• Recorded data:
######

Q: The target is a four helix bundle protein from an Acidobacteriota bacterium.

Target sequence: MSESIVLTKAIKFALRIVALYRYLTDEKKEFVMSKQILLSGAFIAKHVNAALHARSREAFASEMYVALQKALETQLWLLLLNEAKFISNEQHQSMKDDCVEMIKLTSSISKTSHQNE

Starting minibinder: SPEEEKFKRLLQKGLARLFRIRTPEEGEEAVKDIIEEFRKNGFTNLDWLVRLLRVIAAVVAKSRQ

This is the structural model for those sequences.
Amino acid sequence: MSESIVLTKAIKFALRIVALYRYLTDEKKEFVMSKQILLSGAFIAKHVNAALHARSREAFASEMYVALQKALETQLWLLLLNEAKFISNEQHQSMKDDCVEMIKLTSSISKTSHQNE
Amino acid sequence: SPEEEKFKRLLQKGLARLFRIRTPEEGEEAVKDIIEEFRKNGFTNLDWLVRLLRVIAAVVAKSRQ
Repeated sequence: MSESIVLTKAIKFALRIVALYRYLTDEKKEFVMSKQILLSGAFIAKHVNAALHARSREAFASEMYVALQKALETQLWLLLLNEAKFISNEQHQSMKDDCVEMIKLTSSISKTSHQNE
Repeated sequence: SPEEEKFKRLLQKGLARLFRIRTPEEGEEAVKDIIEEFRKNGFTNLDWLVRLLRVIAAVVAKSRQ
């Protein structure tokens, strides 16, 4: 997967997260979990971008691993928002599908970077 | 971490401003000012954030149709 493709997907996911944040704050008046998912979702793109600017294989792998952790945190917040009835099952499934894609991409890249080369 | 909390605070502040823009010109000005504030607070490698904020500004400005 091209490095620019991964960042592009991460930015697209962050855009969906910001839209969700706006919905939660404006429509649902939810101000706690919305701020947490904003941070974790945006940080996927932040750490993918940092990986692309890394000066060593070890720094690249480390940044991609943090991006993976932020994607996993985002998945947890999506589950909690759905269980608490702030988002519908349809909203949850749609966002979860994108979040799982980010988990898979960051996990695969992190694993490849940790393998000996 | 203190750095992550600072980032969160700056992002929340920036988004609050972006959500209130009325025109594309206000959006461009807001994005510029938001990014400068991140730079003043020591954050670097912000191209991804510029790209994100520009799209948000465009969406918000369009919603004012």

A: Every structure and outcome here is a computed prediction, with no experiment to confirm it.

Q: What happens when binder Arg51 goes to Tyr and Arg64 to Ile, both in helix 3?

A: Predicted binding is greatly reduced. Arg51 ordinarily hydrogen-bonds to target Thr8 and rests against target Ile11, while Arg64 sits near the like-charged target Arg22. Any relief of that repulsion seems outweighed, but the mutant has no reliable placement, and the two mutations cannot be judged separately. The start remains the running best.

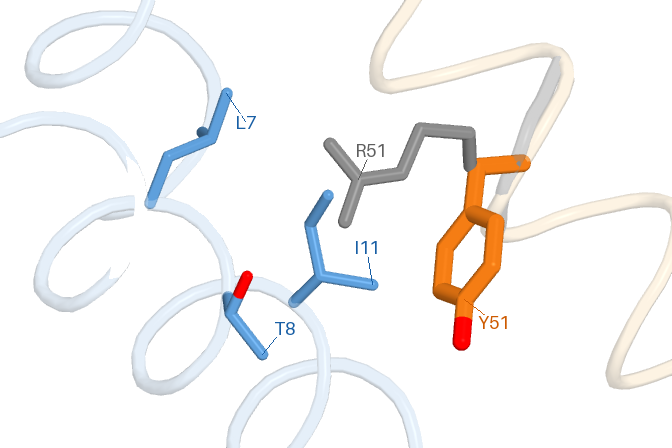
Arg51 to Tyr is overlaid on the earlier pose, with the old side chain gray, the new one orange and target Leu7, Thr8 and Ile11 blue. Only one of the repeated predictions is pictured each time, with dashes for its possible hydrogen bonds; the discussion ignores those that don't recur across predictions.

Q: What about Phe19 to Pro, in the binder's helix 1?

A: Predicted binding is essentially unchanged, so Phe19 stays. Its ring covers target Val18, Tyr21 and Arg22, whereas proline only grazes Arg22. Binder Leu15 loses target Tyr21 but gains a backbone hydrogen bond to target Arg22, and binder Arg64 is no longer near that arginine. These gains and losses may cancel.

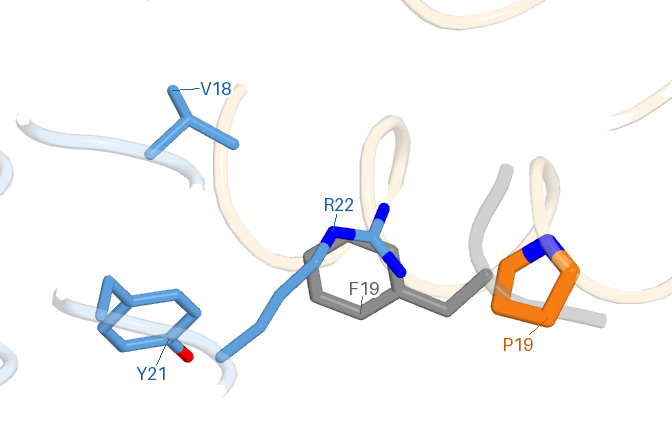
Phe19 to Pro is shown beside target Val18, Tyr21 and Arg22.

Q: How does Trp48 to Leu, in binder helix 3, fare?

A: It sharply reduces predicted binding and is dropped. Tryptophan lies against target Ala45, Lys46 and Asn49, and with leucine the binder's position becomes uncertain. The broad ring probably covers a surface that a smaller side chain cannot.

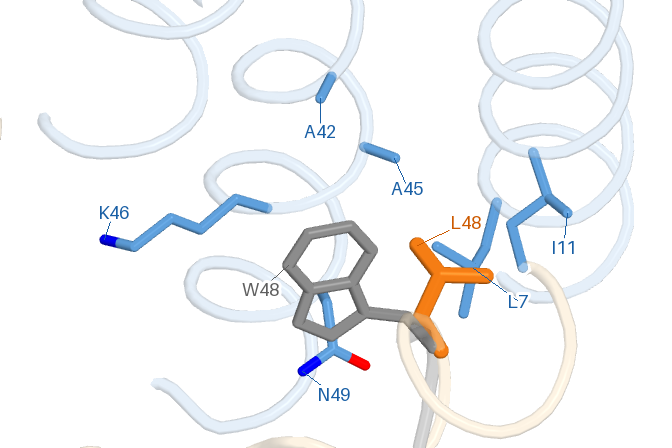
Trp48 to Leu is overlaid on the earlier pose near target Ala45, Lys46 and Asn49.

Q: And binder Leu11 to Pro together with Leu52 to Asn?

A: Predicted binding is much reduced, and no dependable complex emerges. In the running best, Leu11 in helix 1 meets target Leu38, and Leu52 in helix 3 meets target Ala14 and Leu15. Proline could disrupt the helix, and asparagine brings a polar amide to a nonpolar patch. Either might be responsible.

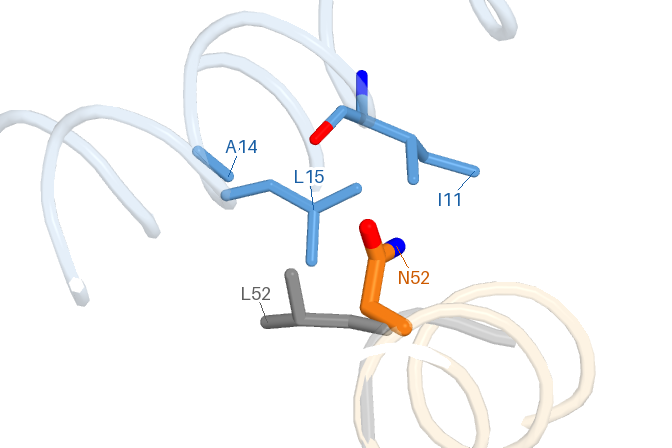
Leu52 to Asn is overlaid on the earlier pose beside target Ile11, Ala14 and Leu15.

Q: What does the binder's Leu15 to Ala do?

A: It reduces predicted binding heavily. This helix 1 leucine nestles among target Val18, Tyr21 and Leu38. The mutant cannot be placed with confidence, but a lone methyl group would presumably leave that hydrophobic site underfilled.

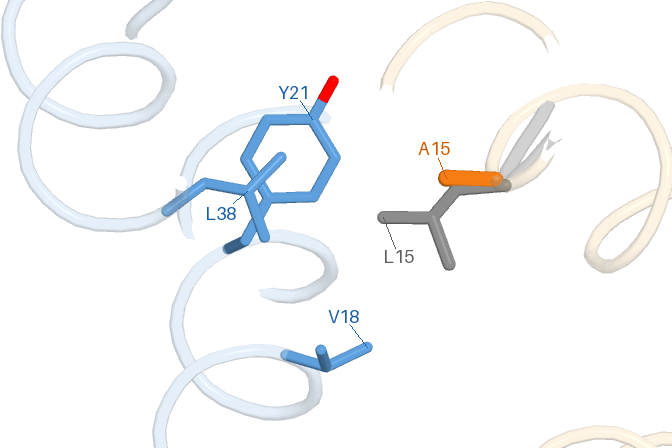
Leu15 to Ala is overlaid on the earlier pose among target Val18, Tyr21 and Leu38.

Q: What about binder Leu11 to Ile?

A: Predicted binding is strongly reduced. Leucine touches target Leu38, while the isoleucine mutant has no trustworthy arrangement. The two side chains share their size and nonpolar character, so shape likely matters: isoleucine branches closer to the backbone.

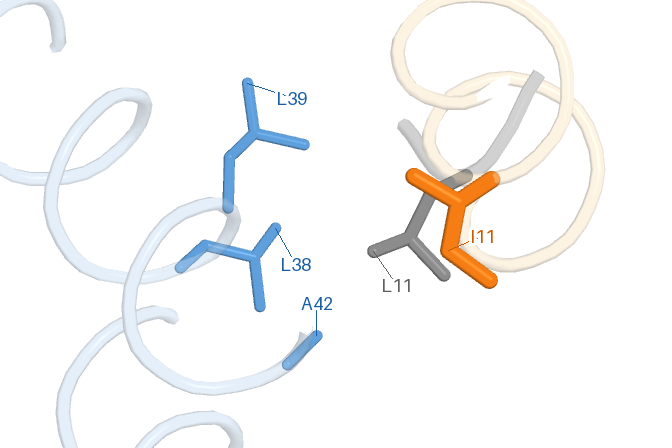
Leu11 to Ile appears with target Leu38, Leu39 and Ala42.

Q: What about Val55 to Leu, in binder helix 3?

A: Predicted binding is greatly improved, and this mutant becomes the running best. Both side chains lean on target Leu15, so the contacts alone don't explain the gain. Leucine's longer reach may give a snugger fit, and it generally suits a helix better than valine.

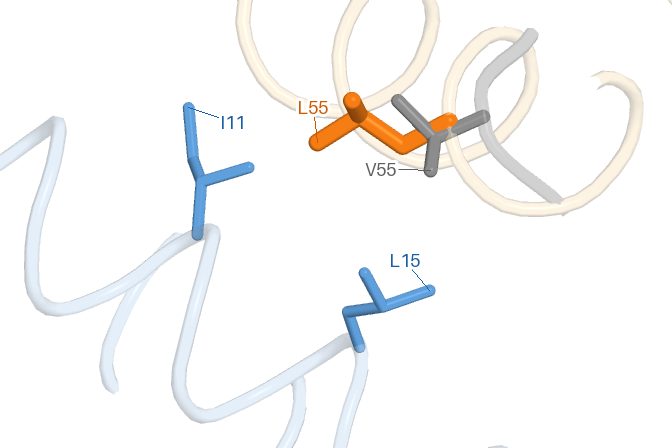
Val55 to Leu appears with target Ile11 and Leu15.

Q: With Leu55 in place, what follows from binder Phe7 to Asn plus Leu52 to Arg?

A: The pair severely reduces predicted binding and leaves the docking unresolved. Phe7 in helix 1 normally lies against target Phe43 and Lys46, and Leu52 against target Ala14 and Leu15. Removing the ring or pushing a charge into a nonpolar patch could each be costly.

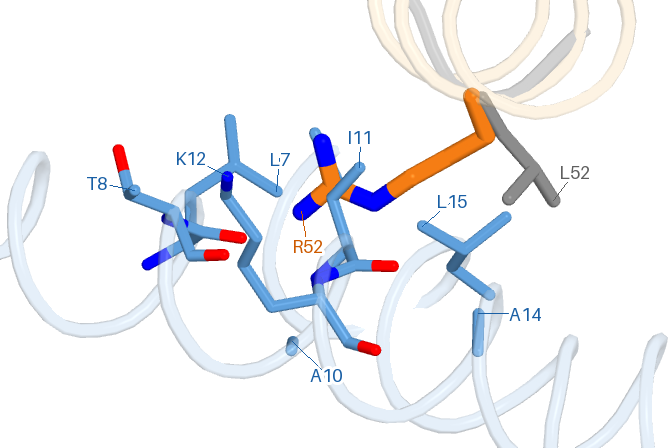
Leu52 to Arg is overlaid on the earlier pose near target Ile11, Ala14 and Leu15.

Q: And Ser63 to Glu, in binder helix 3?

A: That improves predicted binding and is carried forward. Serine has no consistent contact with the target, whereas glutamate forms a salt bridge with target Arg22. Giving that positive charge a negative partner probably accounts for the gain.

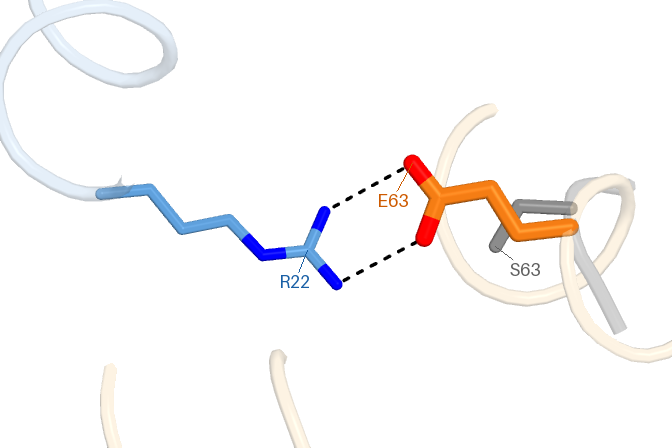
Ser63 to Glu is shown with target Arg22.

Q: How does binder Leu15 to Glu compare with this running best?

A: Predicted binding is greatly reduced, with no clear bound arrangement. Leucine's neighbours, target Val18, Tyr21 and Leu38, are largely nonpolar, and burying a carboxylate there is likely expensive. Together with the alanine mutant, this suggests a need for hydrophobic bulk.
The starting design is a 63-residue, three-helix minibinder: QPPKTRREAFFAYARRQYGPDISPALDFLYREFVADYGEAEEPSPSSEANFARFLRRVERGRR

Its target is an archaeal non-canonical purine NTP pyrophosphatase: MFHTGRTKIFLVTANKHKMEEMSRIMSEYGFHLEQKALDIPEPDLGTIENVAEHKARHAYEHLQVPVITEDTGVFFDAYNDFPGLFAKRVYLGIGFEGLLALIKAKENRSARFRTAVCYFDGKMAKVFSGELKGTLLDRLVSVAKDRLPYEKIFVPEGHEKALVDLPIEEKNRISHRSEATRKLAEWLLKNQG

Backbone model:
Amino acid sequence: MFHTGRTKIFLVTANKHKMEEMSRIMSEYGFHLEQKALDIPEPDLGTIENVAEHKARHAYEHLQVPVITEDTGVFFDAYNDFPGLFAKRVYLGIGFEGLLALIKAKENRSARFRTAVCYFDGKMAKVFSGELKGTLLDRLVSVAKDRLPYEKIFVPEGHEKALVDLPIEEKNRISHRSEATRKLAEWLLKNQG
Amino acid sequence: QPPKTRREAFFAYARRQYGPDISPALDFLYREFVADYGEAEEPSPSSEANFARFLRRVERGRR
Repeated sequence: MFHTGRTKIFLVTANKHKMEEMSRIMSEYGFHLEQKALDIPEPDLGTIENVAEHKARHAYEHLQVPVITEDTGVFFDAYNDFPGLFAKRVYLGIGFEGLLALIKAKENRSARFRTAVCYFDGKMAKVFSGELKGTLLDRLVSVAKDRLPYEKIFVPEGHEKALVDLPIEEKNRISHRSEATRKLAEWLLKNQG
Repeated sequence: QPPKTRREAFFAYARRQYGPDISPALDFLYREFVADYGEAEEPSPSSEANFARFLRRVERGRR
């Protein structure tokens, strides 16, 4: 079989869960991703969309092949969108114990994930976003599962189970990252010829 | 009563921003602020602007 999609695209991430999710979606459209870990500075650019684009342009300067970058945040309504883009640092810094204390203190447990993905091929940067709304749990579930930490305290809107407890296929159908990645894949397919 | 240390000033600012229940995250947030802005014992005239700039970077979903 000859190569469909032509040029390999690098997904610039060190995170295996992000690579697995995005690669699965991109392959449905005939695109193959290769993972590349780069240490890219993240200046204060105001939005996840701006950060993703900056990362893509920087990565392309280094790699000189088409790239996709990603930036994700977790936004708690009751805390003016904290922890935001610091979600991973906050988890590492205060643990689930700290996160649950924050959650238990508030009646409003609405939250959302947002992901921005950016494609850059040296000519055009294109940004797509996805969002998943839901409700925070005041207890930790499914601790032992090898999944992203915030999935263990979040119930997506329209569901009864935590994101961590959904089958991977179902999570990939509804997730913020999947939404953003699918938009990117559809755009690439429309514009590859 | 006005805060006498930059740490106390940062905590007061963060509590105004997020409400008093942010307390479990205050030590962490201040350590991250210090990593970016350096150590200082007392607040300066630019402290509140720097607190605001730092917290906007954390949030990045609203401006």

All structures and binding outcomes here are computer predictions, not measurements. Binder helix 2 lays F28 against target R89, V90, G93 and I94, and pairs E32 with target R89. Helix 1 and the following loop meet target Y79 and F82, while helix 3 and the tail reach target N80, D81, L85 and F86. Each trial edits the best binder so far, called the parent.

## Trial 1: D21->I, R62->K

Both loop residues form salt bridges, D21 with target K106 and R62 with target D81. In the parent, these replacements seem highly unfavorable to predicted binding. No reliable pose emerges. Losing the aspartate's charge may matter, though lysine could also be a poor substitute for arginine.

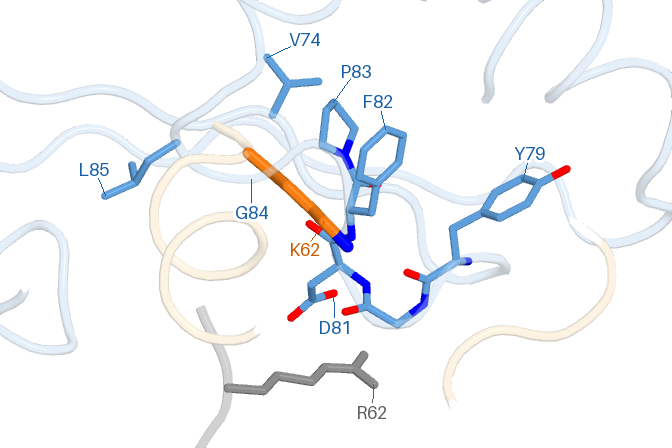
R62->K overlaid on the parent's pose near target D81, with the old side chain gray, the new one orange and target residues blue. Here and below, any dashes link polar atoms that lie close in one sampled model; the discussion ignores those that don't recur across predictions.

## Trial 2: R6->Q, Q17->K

######

• WORK REQUIRED: Print from the line containing "Leu15 to Ala is" through the line containing "Q: With Leu55" in the data above, exactly as the lines stand, and omit every picture.

• EXPECTED ANSWER:
Leu15 to Ala is overlaid on the earlier pose among target Val18, Tyr21 and Leu38.

Q: What about binder Leu11 to Ile?

A: Predicted binding is strongly reduced. Leucine touches target Leu38, while the isoleucine mutant has no trustworthy arrangement. The two side chains share their size and nonpolar character, so shape likely matters: isoleucine branches closer to the backbone.

Leu11 to Ile appears with target Leu38, Leu39 and Ala42.

Q: What about Val55 to Leu, in binder helix 3?

A: Predicted binding is greatly improved, and this mutant becomes the running best. Both side chains lean on target Leu15, so the contacts alone don't explain the gain. Leucine's longer reach may give a snugger fit, and it generally suits a helix better than valine.

Val55 to Leu appears with target Ile11 and Leu15.

Q: With Leu55 in place, what follows from binder Phe7 to Asn plus Leu52 to Arg?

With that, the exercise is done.